- Activity -
Having located "F24Q beside target" in the listing below, write out its line and every following line exactly, last line included, without the pictures.

- Information shown -
# # # # # # #
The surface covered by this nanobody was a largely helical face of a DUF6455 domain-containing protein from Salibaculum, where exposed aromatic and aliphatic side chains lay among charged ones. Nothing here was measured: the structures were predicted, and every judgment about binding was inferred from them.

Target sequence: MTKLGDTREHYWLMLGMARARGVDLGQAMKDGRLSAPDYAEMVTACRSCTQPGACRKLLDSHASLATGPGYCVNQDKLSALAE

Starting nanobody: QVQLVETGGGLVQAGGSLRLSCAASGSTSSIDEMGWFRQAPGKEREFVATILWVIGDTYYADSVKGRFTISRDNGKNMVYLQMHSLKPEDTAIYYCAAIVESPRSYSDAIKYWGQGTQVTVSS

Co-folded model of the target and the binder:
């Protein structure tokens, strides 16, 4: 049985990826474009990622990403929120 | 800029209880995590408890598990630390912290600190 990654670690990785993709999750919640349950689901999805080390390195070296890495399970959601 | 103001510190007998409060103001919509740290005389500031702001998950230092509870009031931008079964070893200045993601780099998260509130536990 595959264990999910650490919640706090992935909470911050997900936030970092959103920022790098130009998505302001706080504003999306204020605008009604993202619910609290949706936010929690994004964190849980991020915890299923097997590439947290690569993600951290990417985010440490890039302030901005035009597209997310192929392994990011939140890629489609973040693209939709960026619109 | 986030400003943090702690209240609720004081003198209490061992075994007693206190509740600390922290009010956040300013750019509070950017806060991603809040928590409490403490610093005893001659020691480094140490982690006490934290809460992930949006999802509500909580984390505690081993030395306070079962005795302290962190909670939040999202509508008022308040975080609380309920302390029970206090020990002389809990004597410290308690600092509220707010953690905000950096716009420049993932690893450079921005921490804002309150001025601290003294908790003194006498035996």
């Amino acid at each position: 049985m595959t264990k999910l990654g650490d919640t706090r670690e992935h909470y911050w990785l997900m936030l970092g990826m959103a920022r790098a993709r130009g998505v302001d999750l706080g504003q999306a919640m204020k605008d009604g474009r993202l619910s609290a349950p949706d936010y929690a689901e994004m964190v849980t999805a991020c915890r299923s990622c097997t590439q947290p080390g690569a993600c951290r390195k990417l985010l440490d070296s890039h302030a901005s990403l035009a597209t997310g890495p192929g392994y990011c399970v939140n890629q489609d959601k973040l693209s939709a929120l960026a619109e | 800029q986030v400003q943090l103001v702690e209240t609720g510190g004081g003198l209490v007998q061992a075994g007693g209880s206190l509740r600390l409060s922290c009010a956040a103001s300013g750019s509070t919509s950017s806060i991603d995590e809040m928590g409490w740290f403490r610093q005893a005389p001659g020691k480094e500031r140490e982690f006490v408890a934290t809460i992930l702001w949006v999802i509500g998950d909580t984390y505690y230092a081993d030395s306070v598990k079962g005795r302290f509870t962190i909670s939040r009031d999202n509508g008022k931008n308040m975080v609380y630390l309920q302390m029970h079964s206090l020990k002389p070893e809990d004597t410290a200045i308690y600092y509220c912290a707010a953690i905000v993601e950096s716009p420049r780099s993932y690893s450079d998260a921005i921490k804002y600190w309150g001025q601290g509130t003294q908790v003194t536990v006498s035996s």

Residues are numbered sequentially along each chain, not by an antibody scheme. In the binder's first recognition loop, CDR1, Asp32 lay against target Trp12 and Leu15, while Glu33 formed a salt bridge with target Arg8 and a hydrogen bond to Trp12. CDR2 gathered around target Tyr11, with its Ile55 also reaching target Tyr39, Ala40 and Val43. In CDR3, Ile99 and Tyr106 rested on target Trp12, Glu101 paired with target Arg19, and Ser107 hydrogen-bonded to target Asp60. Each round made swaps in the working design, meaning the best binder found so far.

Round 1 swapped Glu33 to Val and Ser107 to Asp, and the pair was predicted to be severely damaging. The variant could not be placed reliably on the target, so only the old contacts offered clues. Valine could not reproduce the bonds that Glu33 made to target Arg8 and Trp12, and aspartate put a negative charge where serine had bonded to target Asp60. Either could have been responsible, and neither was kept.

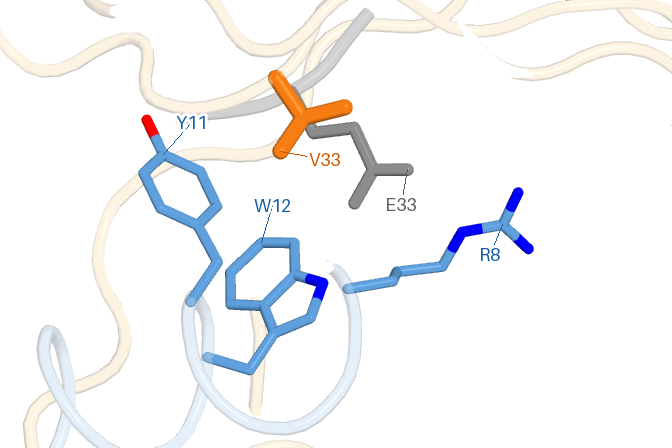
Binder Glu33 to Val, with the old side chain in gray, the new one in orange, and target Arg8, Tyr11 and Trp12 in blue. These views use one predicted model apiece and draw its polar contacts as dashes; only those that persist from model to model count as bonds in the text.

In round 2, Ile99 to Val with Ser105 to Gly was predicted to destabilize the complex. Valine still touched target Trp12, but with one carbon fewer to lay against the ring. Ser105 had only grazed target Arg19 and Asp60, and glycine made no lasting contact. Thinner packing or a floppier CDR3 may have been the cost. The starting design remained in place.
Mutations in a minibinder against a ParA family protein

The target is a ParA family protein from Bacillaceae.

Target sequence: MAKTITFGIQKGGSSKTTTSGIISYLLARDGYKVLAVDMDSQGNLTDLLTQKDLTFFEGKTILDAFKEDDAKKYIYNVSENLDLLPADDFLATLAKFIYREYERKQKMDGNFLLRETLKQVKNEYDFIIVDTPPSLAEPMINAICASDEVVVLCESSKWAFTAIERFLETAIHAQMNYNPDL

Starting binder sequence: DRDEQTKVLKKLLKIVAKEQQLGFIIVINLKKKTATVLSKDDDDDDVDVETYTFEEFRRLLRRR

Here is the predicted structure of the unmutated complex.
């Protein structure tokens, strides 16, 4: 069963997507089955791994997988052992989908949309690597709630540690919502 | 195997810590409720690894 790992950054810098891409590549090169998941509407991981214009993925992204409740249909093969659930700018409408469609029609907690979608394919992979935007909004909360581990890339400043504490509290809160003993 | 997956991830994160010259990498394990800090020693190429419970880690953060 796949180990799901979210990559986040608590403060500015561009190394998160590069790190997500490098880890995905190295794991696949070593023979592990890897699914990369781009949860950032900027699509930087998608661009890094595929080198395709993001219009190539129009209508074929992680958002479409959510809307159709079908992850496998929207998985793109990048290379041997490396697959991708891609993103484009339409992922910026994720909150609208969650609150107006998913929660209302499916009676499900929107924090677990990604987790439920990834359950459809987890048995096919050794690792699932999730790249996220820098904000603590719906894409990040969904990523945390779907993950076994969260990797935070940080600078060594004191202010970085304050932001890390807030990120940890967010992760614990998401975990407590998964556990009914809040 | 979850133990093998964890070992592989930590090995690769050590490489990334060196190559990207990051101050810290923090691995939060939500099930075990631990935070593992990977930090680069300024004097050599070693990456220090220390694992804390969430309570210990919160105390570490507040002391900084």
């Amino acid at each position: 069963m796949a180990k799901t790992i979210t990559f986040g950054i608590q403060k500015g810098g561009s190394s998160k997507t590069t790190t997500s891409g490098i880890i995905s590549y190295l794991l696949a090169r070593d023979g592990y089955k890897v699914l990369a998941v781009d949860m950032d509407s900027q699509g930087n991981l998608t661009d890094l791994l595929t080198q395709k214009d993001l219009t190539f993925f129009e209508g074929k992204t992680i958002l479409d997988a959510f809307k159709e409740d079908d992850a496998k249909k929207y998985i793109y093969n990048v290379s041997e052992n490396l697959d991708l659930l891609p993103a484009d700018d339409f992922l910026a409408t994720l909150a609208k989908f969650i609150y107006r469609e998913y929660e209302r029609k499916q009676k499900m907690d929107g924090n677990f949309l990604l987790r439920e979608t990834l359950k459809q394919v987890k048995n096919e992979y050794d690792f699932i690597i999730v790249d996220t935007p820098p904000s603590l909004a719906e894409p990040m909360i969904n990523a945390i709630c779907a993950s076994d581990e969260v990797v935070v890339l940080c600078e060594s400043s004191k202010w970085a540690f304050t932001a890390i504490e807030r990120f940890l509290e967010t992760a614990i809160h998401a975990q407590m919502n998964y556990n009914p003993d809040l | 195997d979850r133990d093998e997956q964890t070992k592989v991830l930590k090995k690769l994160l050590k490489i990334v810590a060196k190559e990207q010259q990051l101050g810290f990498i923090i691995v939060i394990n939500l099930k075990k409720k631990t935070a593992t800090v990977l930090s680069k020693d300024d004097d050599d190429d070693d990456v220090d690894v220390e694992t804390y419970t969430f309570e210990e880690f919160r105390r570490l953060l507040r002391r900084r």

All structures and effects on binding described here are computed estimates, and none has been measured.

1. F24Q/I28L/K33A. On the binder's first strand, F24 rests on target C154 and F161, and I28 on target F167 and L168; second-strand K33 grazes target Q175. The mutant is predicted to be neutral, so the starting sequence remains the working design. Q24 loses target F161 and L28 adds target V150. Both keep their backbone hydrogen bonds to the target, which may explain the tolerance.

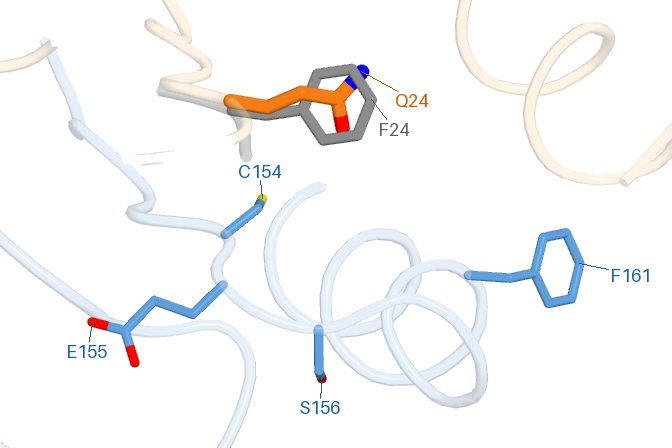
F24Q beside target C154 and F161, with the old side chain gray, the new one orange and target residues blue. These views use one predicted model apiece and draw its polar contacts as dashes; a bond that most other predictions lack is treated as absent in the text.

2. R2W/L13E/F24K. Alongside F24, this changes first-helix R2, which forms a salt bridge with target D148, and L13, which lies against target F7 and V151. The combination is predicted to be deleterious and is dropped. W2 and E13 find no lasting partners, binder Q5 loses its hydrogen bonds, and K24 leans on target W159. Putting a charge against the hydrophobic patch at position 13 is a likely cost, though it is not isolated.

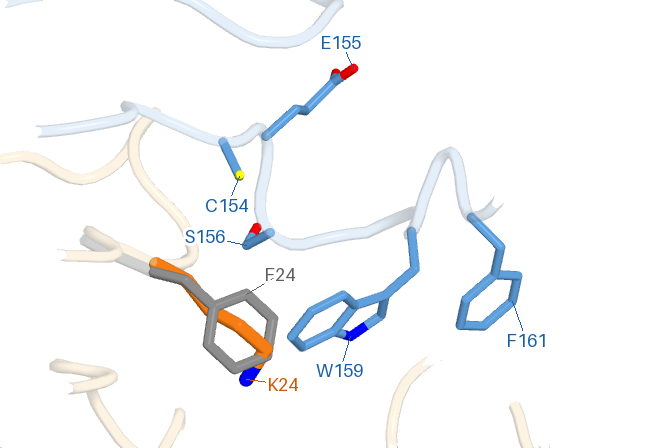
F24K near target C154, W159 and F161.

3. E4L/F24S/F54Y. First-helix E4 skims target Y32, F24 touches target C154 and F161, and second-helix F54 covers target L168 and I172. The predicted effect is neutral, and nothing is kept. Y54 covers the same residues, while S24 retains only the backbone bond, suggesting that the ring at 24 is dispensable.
# # # # # # #
- Solved exercise -
F24Q beside target C154 and F161, with the old side chain gray, the new one orange and target residues blue. These views use one predicted model apiece and draw its polar contacts as dashes; a bond that most other predictions lack is treated as absent in the text.

2. R2W/L13E/F24K. Alongside F24, this changes first-helix R2, which forms a salt bridge with target D148, and L13, which lies against target F7 and V151. The combination is predicted to be deleterious and is dropped. W2 and E13 find no lasting partners, binder Q5 loses its hydrogen bonds, and K24 leans on target W159. Putting a charge against the hydrophobic patch at position 13 is a likely cost, though it is not isolated.

F24K near target C154, W159 and F161.

3. E4L/F24S/F54Y. First-helix E4 skims target Y32, F24 touches target C154 and F161, and second-helix F54 covers target L168 and I172. The predicted effect is neutral, and nothing is kept. Y54 covers the same residues, while S24 retains only the backbone bond, suggesting that the ring at 24 is dispensable.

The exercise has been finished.